SA: It is a very faithful adaptation that captures the violence of his story. His script contained a brutality that did not sit well with the censors. They repeatedly refer to it as ‘gruesome’; and while not graphic by today’s standards, it is intensely physical in its descriptions. There are no fades to hide the violence. It was written to be up there on the screen.

DC: What can fans expect from your talk on March 15th?

SA: They can expect a lively discussion of the changing nature of horror cinema and Matheson’s place within that transition… with lots of fun clips.

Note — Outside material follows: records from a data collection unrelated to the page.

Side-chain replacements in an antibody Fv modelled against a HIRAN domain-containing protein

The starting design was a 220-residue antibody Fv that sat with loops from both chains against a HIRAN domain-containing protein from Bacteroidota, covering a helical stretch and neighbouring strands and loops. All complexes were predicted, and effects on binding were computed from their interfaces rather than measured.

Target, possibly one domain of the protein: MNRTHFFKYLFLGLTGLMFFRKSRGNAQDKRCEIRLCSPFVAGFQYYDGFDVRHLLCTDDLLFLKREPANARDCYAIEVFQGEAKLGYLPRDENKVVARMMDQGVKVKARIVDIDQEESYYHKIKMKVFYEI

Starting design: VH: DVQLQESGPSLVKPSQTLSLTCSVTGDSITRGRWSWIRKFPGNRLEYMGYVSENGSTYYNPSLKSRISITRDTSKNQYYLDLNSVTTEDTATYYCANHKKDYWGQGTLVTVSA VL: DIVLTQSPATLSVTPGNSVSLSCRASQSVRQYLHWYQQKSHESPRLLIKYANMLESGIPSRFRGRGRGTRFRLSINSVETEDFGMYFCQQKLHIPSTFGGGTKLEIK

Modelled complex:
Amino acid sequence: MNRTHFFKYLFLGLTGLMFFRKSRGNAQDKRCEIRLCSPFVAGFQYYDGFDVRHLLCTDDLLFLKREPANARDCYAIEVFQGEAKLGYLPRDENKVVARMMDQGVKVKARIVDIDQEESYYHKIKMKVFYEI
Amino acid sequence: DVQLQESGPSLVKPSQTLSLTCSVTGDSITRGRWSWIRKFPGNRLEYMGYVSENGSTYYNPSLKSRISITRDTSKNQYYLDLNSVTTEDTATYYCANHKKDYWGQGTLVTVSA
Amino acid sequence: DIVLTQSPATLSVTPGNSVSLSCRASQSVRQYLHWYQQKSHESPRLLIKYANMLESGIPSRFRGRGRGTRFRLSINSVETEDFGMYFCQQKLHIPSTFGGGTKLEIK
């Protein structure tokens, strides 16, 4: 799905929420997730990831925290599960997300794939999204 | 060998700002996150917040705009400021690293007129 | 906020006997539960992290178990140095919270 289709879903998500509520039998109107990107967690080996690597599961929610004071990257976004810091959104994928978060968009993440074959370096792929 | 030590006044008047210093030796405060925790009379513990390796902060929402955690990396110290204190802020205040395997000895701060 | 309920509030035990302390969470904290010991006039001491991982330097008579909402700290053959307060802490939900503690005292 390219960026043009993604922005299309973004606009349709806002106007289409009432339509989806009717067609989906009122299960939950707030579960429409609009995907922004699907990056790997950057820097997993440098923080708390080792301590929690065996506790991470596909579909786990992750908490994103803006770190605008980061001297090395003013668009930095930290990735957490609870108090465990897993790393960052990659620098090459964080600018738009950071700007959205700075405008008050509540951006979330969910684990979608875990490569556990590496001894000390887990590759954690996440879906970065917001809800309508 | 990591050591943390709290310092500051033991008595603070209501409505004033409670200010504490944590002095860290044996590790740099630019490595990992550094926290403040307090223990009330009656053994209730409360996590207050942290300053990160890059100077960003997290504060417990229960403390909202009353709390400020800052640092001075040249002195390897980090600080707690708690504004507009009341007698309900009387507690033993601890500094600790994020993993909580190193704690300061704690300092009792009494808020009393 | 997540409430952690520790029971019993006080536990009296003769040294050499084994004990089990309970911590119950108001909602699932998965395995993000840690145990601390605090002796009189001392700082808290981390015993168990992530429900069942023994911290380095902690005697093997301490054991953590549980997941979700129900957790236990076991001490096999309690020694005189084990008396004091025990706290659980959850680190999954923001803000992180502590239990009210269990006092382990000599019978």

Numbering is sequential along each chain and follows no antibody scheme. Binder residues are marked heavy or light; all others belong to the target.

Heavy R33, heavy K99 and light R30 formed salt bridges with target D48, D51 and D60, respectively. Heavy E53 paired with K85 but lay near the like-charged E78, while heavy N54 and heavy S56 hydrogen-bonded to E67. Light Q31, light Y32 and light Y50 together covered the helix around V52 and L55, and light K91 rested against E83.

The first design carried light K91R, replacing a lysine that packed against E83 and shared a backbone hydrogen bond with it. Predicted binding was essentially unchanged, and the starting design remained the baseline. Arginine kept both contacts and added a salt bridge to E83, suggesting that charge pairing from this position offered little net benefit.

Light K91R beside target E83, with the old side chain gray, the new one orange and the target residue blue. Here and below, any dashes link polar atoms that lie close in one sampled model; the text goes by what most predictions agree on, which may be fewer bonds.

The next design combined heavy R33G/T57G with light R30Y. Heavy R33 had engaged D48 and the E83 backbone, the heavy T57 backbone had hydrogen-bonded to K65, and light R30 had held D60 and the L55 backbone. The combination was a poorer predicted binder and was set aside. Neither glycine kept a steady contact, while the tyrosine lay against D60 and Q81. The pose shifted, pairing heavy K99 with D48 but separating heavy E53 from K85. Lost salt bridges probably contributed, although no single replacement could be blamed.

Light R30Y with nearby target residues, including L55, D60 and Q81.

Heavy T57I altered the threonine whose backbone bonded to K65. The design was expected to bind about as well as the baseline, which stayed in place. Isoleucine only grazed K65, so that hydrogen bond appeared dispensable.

“The Legacy of Richard Matheson’s I Am Legend” Synopsis:
Richard Matheson’s novel I Am Legend (1954) is a recognized classic of science fiction and horror. It has been adapted many times in films such as The Last Man on Earth (1964), The Omega Man (1971), and I Am Legend (2007). In 1958 Matheson wrote a script adapting the novel for Hammer Studios, but it was never filmed. The script was rejected by both the MPAA and the BBFC. In 1968 George Romero directed Night of the Living Dead, a film he admitted was inspired by Matheson’s novel, and this was the film that Matheson felt was most faithful to the themes of his book.

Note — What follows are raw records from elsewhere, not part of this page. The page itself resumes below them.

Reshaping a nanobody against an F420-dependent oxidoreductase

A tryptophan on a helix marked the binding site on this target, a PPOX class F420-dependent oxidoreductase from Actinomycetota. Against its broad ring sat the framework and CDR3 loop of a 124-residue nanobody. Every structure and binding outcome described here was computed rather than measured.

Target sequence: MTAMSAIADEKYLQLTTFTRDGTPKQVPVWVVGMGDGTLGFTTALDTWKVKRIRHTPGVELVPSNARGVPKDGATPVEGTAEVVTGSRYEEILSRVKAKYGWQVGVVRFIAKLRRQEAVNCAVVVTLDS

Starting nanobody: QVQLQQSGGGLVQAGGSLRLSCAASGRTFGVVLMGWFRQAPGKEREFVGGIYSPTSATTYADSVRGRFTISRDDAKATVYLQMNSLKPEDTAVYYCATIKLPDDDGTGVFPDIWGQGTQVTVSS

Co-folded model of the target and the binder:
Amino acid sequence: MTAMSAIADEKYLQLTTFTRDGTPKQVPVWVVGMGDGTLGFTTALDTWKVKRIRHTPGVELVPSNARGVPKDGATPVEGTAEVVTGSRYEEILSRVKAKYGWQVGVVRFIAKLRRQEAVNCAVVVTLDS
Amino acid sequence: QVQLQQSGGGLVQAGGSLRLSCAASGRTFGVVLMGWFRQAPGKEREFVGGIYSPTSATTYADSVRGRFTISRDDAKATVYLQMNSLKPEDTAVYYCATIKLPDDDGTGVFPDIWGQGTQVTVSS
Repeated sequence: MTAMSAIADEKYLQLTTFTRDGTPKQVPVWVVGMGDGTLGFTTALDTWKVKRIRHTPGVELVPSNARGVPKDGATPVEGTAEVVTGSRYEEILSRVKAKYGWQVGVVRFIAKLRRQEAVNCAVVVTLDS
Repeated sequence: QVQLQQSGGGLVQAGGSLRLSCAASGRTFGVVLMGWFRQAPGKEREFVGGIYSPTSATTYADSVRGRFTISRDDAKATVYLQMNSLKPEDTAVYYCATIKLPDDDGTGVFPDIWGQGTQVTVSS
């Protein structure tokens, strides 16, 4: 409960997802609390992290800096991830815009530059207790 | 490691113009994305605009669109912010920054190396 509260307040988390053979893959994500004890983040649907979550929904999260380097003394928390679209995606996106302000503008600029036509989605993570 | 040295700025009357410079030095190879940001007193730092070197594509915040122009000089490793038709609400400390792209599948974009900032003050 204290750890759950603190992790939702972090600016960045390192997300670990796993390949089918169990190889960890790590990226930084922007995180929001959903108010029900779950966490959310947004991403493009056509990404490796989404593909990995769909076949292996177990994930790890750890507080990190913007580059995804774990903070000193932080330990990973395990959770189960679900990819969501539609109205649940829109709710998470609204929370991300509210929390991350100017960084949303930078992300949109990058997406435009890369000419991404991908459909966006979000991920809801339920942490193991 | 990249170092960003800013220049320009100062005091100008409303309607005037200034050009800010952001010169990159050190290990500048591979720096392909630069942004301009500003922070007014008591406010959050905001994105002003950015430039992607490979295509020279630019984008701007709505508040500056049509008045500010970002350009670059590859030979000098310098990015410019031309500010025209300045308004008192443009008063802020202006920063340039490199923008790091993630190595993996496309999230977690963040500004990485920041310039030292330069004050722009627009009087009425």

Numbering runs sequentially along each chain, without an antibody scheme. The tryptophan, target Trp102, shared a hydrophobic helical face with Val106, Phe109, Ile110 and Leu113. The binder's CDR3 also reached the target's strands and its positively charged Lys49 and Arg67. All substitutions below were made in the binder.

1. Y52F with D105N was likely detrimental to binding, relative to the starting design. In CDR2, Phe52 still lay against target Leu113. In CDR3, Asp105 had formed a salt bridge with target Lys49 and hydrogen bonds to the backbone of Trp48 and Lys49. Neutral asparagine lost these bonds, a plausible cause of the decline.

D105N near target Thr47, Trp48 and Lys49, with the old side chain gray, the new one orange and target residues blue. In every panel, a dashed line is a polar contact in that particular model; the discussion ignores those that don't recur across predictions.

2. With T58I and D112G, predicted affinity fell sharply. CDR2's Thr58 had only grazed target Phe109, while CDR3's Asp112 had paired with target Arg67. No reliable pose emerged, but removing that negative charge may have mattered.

Through an analysis of a selection of official and unofficial adaptations of the novel, including Matheson’s own script, this lecture by Stacey Abbott considers how this text marks a key transformative moment within the evolution of the horror genre on film. It will consider how the novel reimagined the vampire film through the lens of science fiction and how Matheson’s adaptation for Hammer offered a new, more brutal and modern approach to horror than the studio’s Gothic adaptations of The Cure of Frankenstein (1957) and Dracula (1958).  Abbott will discuss how the script confounded the censors in its approach to horror, signaling a cultural resistance to the modernization of the genre and a growing tension between filmmakers and arbiters of cinematic taste.

Finally, in this lecture Abbott will demonstrate not only how I Am Legend influenced Romero’s work, representing a key bridge between classic and new horror, but also continues to influence 21st Century filmmakers, particularly in the development of the vampire and zombie genres.